Newborns are also screened for other associated anomalies involving the heart, genitourinary system and spinal cord. These studies may include:

• Abdominal and renal ultrasounds to examine the urinary tract more closely looking for blockages or abnormal fluid collections. Sometimes an additional test, a voiding cystourethrogram (VCUG) will be performed for further examination of the urinary tract. In girls, an ultrasound will also evaluate the vagina and uterus.
• Spinal ultrasound to look for a tethered cord. An untreated tethered cord can lead to neurologic problems, such as bowel or bladder dysfunction and leg weakness as the child grows. If the spinal ultrasound shows any abnormalities, an MRI of the spine will be ordered to further define the baby’s anatomy at 3-6 months of age.
• Echocardiogram to look for any heart defects

Complications of surgery for ARM can include stricture (narrowing) of the anoplasty, prolapse (protrusion of the inner wall of the rectum) of the anoplasty, mislocation of the anoplasty (anus is placed outside the sphincter muscles), and dehiscence (separation) of the midline incision.  Long term outcomes include successful management of constipation and the ability to achieve bowel control/continence.  

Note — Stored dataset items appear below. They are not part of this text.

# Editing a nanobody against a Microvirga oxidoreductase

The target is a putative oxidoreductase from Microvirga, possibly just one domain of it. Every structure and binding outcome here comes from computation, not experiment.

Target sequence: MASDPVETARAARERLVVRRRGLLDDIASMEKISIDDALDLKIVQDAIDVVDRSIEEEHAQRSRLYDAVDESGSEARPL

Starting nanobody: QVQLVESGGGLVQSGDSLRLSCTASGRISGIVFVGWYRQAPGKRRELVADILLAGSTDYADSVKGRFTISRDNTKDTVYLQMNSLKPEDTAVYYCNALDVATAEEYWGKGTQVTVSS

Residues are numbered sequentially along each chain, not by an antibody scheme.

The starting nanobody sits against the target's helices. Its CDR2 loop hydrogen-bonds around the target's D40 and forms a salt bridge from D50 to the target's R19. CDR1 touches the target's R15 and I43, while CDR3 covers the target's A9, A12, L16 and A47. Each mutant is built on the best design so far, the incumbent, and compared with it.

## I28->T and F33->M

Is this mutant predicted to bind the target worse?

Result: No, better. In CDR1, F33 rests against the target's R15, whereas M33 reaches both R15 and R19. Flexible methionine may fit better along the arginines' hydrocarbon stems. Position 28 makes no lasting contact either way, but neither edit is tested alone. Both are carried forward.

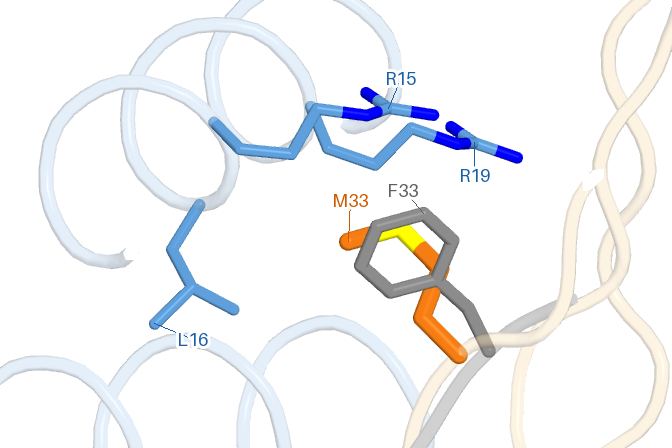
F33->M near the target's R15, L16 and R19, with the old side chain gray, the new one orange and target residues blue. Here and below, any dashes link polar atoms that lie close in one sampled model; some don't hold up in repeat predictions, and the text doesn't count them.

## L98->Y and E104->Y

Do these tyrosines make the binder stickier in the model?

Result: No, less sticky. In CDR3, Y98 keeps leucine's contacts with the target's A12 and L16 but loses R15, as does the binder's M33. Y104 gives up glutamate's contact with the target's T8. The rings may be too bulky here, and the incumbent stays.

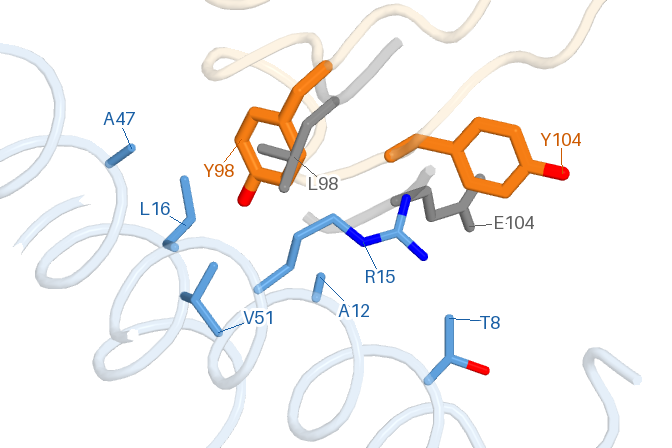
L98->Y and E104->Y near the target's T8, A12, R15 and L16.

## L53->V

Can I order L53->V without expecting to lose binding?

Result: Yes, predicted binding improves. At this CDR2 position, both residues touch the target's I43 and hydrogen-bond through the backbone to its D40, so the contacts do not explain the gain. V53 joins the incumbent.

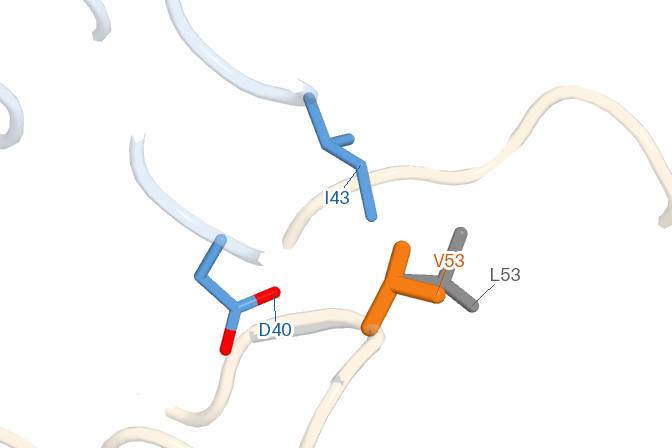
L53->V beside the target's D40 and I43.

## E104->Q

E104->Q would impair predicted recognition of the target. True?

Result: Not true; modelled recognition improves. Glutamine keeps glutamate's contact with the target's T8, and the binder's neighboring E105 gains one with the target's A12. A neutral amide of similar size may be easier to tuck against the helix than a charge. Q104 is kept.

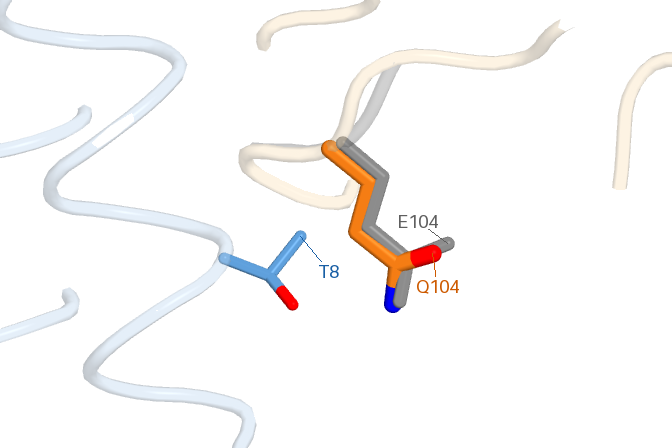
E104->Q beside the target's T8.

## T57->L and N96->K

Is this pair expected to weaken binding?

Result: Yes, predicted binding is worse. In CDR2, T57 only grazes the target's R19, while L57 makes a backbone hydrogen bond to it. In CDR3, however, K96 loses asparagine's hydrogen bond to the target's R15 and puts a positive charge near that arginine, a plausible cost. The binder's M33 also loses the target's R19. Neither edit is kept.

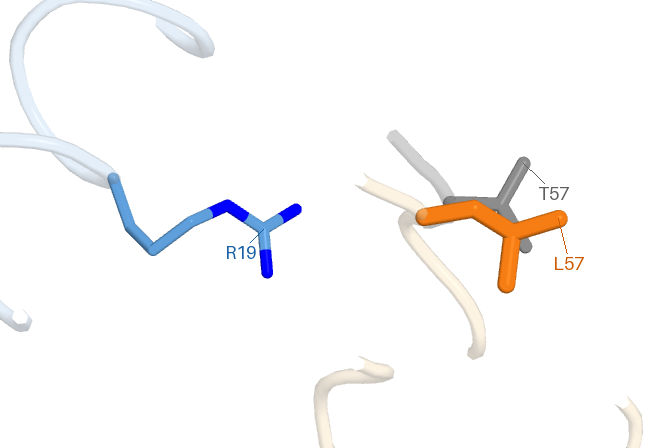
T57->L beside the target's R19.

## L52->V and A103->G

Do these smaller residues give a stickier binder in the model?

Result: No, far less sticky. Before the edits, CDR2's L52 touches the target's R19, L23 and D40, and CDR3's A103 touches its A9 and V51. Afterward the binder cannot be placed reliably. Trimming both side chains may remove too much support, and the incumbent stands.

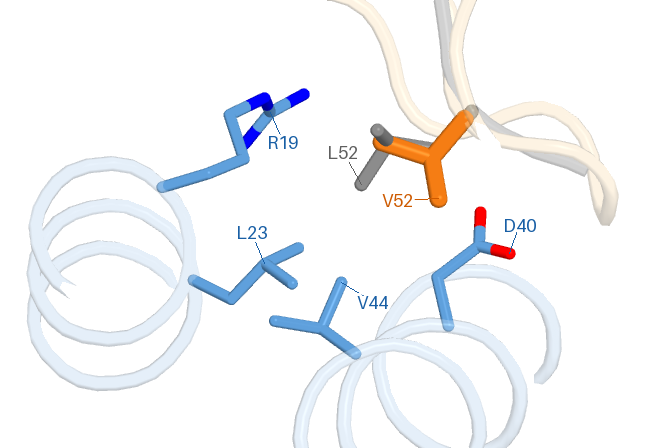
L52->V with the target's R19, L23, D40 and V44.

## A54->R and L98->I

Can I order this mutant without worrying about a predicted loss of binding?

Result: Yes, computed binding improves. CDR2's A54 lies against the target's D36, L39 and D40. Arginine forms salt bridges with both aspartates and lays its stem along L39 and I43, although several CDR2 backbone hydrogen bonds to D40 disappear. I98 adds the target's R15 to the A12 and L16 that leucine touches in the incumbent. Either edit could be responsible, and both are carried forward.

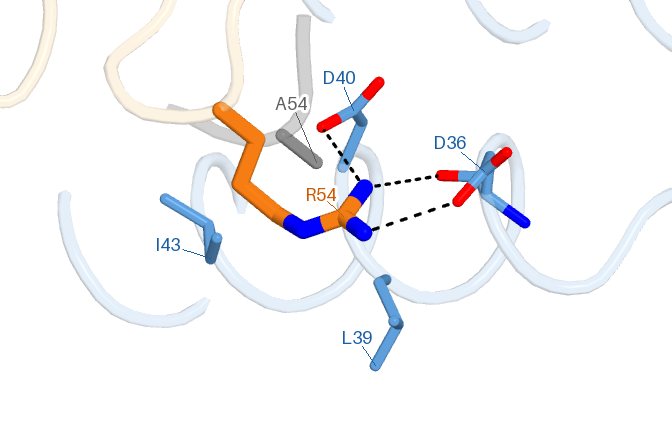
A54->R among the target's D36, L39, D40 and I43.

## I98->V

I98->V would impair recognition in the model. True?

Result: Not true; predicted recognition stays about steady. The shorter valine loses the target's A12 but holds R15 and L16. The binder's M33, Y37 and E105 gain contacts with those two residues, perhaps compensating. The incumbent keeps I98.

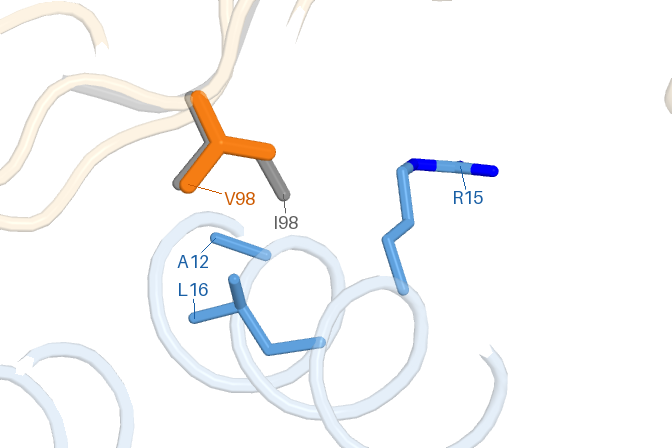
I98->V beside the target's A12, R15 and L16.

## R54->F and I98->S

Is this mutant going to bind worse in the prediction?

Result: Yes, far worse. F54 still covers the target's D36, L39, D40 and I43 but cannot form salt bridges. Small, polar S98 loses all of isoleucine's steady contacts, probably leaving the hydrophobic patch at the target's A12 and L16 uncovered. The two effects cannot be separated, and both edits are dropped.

The PCPLC registry collects data for patients with anorectal malformations enrolled at member institutions and includes information such prenatal history, evaluation and testing, associated anomalies, details of surgical repair, hospitalizations, complications, and long term bowel and bladder function.  Initial studies using the PCPLC registry data have looked at prenatal factors in patients with ARM  as well as describing the bowel management strategies utilized to help patients with ARM achieve bowel control . 

Comprehensive multi-institutional data collection serves as the foundation upon which to develop evidence based best clinical practice guidelines and ultimately improve patient care for patients with ARM.